Fifteen Minutes With Billie Jean King – WWD

Billie Jean King is acutely aware of the social change she has helped herald.

The 12-time Grand Slam champion and founder of the Women’s Tennis Association won the infamous Battle of the Sexes game against Bobby Riggs in 1973. Next month, the match and its nuanced aftereffects — which rippled through athletics and society at large — are the subject of a new film, starring Emma Stone and Steve Carell as King and Riggs, respectively.

While attending the U.S. Open Wednesday night on behalf of Citizen Watch, which has helped sponsor the film as well as striking a recent partnership with King’s Billie Jean King Leadership Initiative, the tennis great reflected on advancements for athletics and women’s rights in the years since her momentous victory.

King acknowledged that women’s tennis is one of the few sports in which women’s players receive near-equal fanfare to men’s champions. “It’s the only sport I can really think of,” she noted.

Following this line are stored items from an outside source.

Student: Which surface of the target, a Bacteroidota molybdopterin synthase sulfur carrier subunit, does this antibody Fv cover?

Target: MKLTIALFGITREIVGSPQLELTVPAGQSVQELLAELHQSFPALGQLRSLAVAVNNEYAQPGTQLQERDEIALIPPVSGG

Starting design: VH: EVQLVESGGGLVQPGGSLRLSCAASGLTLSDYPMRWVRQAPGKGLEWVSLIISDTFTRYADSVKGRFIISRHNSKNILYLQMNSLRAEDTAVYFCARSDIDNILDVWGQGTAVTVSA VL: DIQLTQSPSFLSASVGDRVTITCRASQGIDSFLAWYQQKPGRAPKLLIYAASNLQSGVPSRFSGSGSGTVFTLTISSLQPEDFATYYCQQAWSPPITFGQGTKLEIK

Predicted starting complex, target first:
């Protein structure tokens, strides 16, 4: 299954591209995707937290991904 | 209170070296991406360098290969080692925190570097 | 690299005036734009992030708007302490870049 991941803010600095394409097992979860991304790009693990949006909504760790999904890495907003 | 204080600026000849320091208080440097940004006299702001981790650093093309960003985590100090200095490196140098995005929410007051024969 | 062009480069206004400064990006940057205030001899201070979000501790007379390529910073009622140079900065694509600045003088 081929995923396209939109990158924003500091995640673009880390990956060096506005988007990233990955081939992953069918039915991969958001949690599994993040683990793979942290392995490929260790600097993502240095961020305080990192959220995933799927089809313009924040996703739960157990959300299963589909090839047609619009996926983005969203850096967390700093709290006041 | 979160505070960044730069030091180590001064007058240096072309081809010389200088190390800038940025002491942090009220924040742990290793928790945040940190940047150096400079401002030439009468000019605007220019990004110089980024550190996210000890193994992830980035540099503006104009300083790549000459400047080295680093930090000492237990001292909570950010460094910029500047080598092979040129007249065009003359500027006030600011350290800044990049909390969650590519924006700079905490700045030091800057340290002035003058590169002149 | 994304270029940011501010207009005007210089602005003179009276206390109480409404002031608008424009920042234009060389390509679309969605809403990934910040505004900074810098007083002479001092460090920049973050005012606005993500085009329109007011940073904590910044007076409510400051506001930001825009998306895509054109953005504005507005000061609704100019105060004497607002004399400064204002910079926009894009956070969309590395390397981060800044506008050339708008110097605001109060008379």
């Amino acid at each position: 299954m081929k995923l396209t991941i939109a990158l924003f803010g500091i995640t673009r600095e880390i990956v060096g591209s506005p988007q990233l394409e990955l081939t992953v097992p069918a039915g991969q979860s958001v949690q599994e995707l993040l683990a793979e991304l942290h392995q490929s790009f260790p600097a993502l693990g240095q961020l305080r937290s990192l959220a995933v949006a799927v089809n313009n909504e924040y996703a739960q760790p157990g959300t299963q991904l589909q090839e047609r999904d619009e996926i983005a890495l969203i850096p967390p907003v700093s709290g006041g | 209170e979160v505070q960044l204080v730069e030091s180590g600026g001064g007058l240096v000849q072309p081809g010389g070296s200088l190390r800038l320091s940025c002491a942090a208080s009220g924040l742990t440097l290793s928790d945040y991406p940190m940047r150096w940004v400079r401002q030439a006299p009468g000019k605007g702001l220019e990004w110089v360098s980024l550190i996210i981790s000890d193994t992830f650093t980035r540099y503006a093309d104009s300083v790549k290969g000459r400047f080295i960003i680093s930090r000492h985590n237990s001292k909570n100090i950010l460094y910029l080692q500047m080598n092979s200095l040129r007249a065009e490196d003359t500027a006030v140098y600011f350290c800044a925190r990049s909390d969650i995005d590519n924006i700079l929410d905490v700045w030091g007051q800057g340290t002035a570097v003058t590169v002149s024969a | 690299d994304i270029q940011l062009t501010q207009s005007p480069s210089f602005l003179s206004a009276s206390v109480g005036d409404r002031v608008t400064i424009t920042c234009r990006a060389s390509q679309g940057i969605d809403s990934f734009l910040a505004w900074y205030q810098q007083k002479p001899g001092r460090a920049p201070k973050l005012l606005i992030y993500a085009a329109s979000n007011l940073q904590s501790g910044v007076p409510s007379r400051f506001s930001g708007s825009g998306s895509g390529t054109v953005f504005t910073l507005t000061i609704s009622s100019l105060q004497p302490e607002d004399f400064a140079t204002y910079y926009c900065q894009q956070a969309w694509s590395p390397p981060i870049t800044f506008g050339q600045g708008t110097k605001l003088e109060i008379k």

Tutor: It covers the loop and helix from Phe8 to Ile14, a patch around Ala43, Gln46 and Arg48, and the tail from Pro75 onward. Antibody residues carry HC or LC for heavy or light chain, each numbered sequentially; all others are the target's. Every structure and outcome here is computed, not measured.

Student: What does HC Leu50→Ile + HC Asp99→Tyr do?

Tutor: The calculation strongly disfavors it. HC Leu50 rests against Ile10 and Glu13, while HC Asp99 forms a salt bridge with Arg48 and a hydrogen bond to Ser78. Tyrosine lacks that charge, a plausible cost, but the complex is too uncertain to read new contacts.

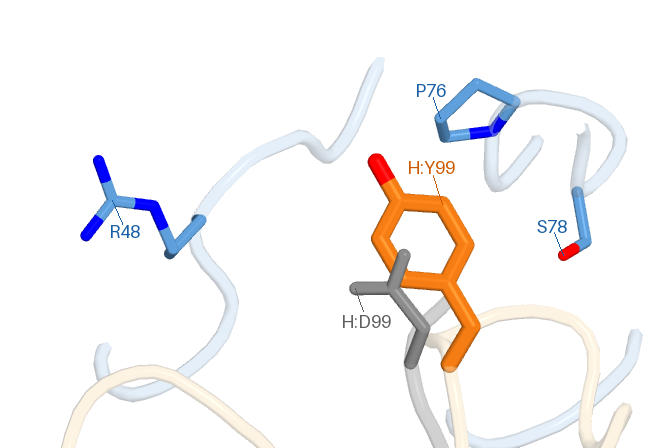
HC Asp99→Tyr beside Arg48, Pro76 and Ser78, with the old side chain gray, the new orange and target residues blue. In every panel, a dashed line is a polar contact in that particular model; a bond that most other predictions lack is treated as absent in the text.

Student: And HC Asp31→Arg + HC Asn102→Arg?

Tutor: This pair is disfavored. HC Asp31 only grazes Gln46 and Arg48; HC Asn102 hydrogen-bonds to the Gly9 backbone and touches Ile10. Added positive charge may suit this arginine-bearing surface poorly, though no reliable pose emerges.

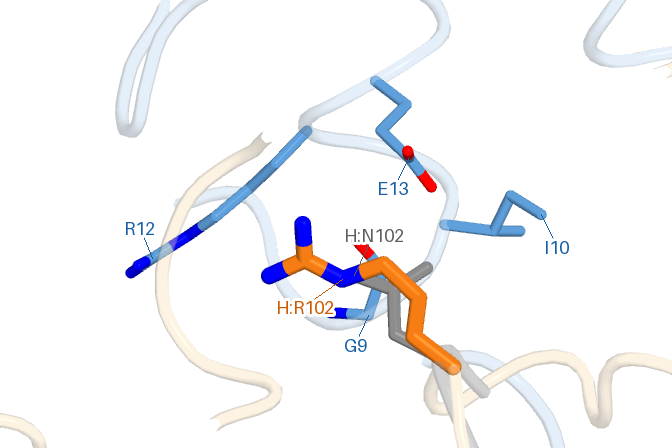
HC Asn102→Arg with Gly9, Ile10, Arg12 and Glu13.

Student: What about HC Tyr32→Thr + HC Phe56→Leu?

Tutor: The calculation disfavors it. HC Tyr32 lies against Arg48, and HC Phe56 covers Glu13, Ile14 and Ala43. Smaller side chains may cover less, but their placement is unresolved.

During the discussion, King’s thoughts materialized on-court at Arthur Ashe Stadium, where 37-year-old Venus Williams won her second round match against Océane Dodin. King pointed out her own career’s total prize money — at approximately $2 million — pales with today’s sums (Williams, for example, is nearing $38 million). “We knew we were doing it for future generations,” King noted of her campaign to start the Women’s Tennis Association, marking women’s first official foray into professional tennis.

On advancements in athletics:

“Everything has changed. All of the technology, the racquets, the strings the nutrition and workout information. They just have so much more information available. And because there is money in the sport now, people follow the money. You have a lot of people helping you — a hitting partner, a trainer, sometimes a chiropractor. All these different forms of therapy help someone reach an optimal level. Their level of performance is much different from where we were.

On racquet technology:

“Everyone concentrates on the strings now. They have little edges in the strings that exaggerates the spin of the ball. If they tried to hit now with our old wooden rackets it wouldn’t make it to the service line. Martina Navratilova, who plays a lot still, said: ‘It’s such a joke now with these racquets. You can do anything with them it’s so much easier.’ But I think that’s good for recreational playing.”